* Information provided *
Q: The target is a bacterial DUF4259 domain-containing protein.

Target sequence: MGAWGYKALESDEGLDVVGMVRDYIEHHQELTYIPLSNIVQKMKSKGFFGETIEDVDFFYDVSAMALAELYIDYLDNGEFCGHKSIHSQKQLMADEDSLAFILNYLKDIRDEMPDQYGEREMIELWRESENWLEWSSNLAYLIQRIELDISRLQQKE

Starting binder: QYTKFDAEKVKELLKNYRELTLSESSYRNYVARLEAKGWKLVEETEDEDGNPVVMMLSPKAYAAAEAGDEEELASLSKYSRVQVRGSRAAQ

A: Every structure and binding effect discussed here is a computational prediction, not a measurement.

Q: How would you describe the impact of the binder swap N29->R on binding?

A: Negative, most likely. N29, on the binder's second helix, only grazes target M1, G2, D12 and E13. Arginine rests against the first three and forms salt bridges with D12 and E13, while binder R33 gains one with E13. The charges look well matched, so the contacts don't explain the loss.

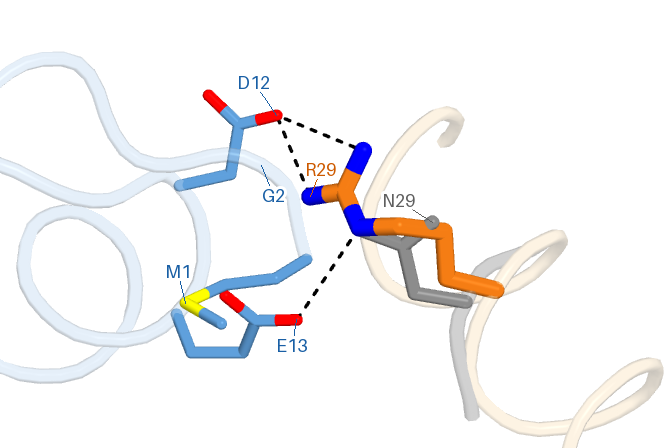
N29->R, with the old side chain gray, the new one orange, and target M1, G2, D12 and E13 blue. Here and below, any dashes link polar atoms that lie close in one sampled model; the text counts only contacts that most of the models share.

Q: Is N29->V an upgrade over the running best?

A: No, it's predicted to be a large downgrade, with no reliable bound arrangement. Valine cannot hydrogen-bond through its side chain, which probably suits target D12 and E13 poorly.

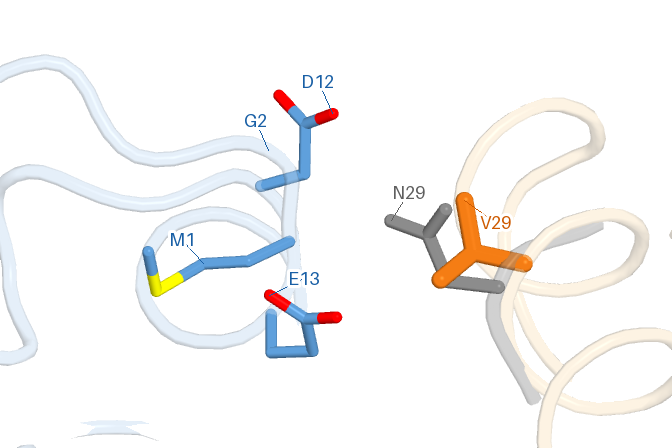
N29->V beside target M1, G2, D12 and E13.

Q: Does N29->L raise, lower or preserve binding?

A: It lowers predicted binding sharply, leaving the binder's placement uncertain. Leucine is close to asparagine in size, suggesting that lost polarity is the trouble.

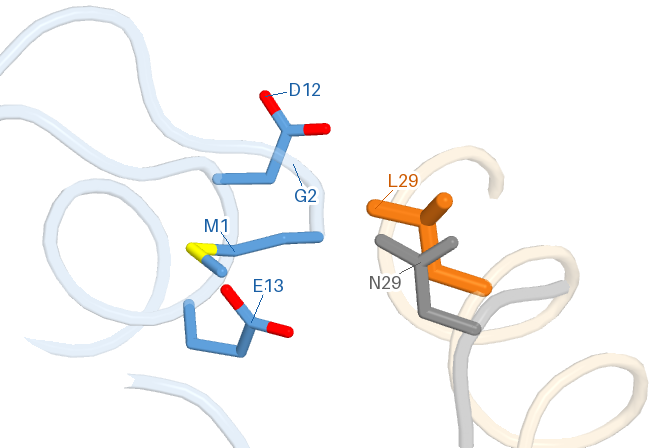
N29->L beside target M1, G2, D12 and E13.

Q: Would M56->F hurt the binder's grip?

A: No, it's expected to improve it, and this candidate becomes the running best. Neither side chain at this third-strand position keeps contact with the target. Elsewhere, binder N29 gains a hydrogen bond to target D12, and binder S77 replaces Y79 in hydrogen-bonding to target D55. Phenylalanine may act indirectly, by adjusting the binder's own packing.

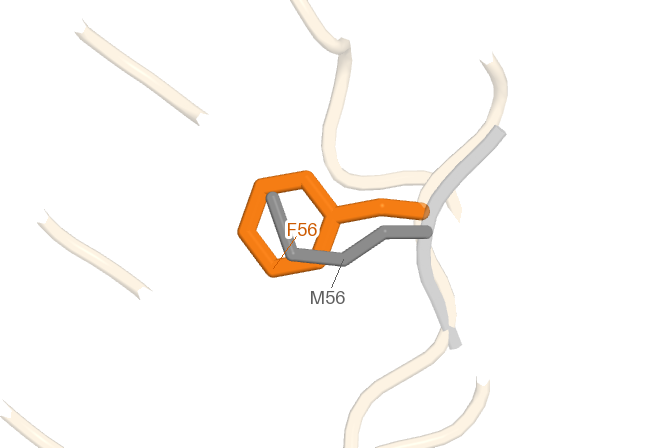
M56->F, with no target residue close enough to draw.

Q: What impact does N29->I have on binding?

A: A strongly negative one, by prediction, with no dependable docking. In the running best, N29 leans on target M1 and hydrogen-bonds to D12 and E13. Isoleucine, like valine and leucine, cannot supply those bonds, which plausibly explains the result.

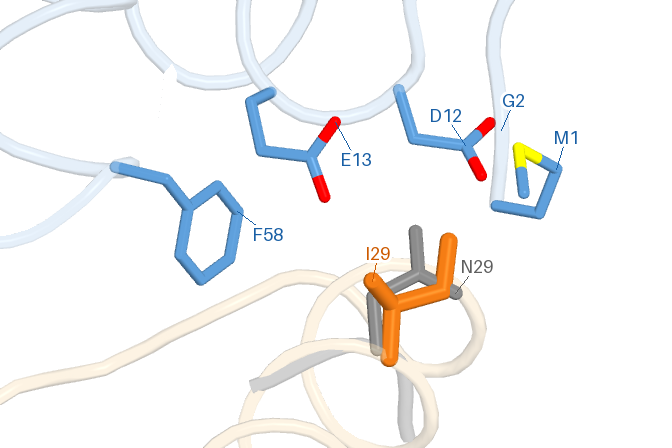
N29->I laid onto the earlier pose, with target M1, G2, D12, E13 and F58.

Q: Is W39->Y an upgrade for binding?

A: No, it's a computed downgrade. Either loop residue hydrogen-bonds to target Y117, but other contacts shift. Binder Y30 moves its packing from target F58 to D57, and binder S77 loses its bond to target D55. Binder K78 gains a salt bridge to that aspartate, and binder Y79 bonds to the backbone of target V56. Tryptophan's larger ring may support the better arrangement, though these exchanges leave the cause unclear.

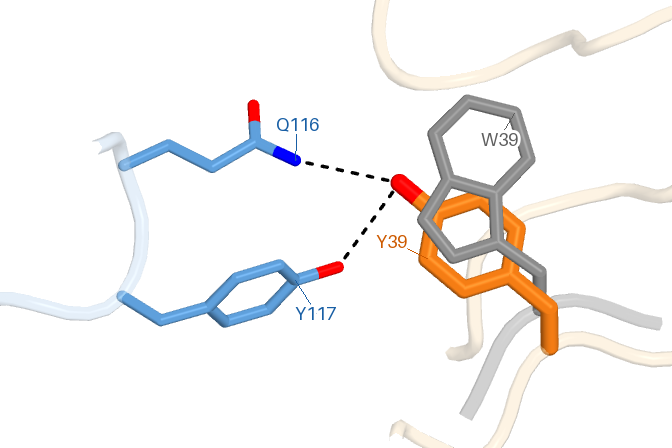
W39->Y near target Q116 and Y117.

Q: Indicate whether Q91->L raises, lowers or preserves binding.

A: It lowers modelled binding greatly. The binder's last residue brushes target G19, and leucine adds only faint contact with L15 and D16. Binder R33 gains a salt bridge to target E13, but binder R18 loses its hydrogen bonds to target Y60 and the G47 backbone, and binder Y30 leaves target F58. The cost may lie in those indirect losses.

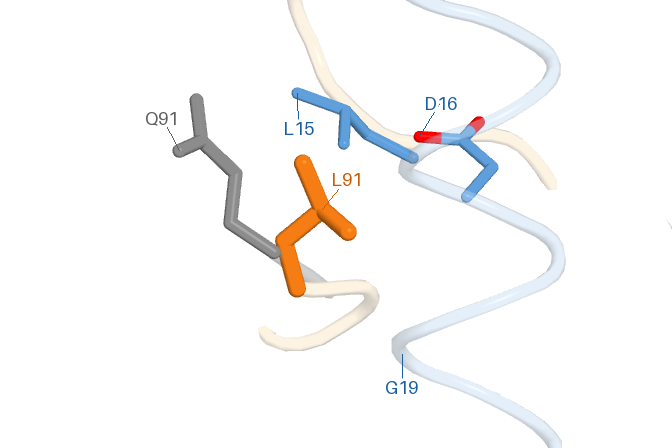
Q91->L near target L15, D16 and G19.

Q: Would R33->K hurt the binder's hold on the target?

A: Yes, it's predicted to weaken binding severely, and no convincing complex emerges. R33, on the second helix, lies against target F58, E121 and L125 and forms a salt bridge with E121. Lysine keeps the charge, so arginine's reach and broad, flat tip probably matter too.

* Exercise instructions *
Every line from the one bearing "A: It lowers predicted" through the end of the data above must be output exactly, and no picture may appear.

* Exercise output *
A: It lowers predicted binding sharply, leaving the binder's placement uncertain. Leucine is close to asparagine in size, suggesting that lost polarity is the trouble.

N29->L beside target M1, G2, D12 and E13.

Q: Would M56->F hurt the binder's grip?

A: No, it's expected to improve it, and this candidate becomes the running best. Neither side chain at this third-strand position keeps contact with the target. Elsewhere, binder N29 gains a hydrogen bond to target D12, and binder S77 replaces Y79 in hydrogen-bonding to target D55. Phenylalanine may act indirectly, by adjusting the binder's own packing.

M56->F, with no target residue close enough to draw.

Q: What impact does N29->I have on binding?

A: A strongly negative one, by prediction, with no dependable docking. In the running best, N29 leans on target M1 and hydrogen-bonds to D12 and E13. Isoleucine, like valine and leucine, cannot supply those bonds, which plausibly explains the result.

N29->I laid onto the earlier pose, with target M1, G2, D12, E13 and F58.

Q: Is W39->Y an upgrade for binding?

A: No, it's a computed downgrade. Either loop residue hydrogen-bonds to target Y117, but other contacts shift. Binder Y30 moves its packing from target F58 to D57, and binder S77 loses its bond to target D55. Binder K78 gains a salt bridge to that aspartate, and binder Y79 bonds to the backbone of target V56. Tryptophan's larger ring may support the better arrangement, though these exchanges leave the cause unclear.

W39->Y near target Q116 and Y117.

Q: Indicate whether Q91->L raises, lowers or preserves binding.

A: It lowers modelled binding greatly. The binder's last residue brushes target G19, and leucine adds only faint contact with L15 and D16. Binder R33 gains a salt bridge to target E13, but binder R18 loses its hydrogen bonds to target Y60 and the G47 backbone, and binder Y30 leaves target F58. The cost may lie in those indirect losses.

Q91->L near target L15, D16 and G19.

Q: Would R33->K hurt the binder's hold on the target?

A: Yes, it's predicted to weaken binding severely, and no convincing complex emerges. R33, on the second helix, lies against target F58, E121 and L125 and forms a salt bridge with E121. Lysine keeps the charge, so arginine's reach and broad, flat tip probably matter too.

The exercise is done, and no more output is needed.